Éva Kóczián

Personal information
- Full name: FÖLDY-KÓCZIÁN Éva
- Nationality: Hungary
- Born: 25 May 1936 (age 90) Budapest, Hungary

Sport
- Sport: Table tennis

Medal record
Women's table tennis
Representing Hungary
World Championships
| Bronze medal – third place | 1967 Stockholm | Doubles |
| Bronze medal – third place | 1967 Stockholm | Team |
| Bronze medal – third place | 1963 Prague | Mixed Doubles |
| Bronze medal – third place | 1963 Prague | Team |
| Silver medal – second place | 1961 Beijing | Singles |
| Bronze medal – third place | 1959 Dortmund | Singles |
| Bronze medal – third place | 1955 Utrecht | Singles |
| Gold medal – first place | 1955 Utrecht | Mixed Doubles |
| Bronze medal – third place | 1954 Wembley | Singles |
| Silver medal – second place | 1954 Wembley | Team |
| Bronze medal – third place | 1953 Bucharest | Mixed Doubles |
| Bronze medal – third place | 1953 Bucharest | Team |
European Championships
| Bronze medal – third place | 1966 London | Singles |
| Gold medal – first place | 1966 London | Doubles |
| Gold medal – first place | 1966 London | Team |
| Gold medal – first place | 1964 Malmo | Singles |
| Silver medal – second place | 1964 Malmo | Team |
| Gold medal – first place | 1960 Zagreb | Singles |
| Silver medal – second place | 1960 Zagreb | Doubles |
| Gold medal – first place | 1960 Zagreb | Team |
| Gold medal – first place | 1958 Budapest | Singles |
| Silver medal – second place | 1958 Budapest | Doubles |
| Silver medal – second place | 1958 Budapest | Mixed Doubles |

= Éva Kóczián =

Hungarian table tennis player

Éva Kóczián, later Kóczián-Földy (born May 25, 1936 in Budapest) is a former female international table tennis player from Hungary.

==Table tennis career==
She won twelve medals in singles, doubles, and team events in the World Table Tennis Championships and in the Table Tennis European Championships.

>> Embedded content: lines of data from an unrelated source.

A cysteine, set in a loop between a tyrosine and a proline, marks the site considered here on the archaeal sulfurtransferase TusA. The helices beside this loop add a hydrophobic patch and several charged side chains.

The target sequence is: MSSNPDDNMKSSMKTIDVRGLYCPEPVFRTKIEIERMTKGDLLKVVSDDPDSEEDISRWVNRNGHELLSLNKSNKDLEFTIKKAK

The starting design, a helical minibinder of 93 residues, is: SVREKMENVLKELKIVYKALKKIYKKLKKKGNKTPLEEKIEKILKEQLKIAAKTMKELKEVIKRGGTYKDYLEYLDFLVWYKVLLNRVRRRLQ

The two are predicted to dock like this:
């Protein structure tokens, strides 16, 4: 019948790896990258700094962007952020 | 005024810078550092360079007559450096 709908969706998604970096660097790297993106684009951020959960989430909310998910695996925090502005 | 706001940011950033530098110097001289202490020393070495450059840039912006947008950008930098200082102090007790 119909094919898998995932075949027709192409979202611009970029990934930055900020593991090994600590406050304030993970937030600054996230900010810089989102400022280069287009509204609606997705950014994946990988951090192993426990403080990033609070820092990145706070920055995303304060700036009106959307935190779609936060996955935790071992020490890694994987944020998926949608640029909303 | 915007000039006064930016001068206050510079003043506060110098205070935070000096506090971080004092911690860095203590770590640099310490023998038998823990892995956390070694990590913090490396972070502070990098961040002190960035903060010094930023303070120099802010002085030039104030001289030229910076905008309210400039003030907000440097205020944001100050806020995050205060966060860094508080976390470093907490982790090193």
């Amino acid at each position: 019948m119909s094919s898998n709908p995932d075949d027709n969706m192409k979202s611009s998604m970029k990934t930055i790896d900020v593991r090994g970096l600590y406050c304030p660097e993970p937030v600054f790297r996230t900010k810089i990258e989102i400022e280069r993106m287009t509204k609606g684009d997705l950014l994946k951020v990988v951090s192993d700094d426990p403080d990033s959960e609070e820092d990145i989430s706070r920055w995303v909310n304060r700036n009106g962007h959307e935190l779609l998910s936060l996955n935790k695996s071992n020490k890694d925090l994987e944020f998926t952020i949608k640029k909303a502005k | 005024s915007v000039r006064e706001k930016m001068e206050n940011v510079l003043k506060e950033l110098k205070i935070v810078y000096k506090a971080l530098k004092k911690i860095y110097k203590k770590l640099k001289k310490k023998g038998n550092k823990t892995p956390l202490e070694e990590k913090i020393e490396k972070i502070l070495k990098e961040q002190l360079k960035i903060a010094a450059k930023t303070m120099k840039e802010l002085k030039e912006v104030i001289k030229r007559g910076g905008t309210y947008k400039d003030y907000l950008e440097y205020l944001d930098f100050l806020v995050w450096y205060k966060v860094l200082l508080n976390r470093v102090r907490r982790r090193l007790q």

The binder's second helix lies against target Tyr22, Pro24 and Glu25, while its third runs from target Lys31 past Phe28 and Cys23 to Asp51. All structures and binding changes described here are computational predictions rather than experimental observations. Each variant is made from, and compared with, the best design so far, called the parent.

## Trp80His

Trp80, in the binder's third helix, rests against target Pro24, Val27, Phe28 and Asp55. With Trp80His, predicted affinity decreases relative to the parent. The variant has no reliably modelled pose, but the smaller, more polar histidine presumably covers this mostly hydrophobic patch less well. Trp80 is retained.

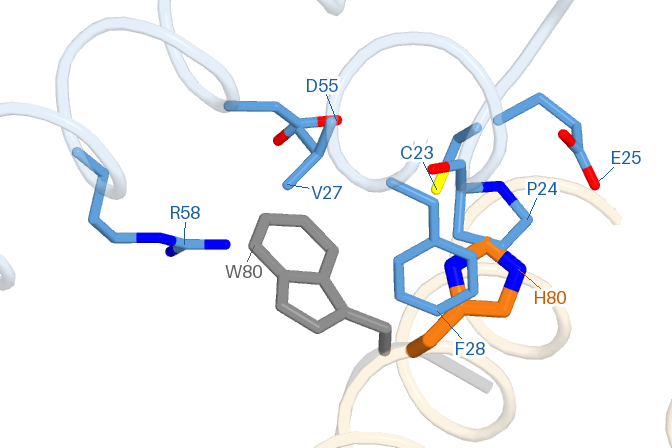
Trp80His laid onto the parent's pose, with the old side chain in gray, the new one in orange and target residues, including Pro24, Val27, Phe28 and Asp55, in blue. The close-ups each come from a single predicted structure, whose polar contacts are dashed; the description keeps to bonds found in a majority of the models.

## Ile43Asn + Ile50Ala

The twelve World Championship medals included a gold medal in the mixed doubles at the 1955 World Table Tennis Championships with Kálmán Szepesi.

She also won four English Open titles.

==Personal life==
Her brother József Kóczián was also a table tennis player. She married fellow table tennis international László Földy.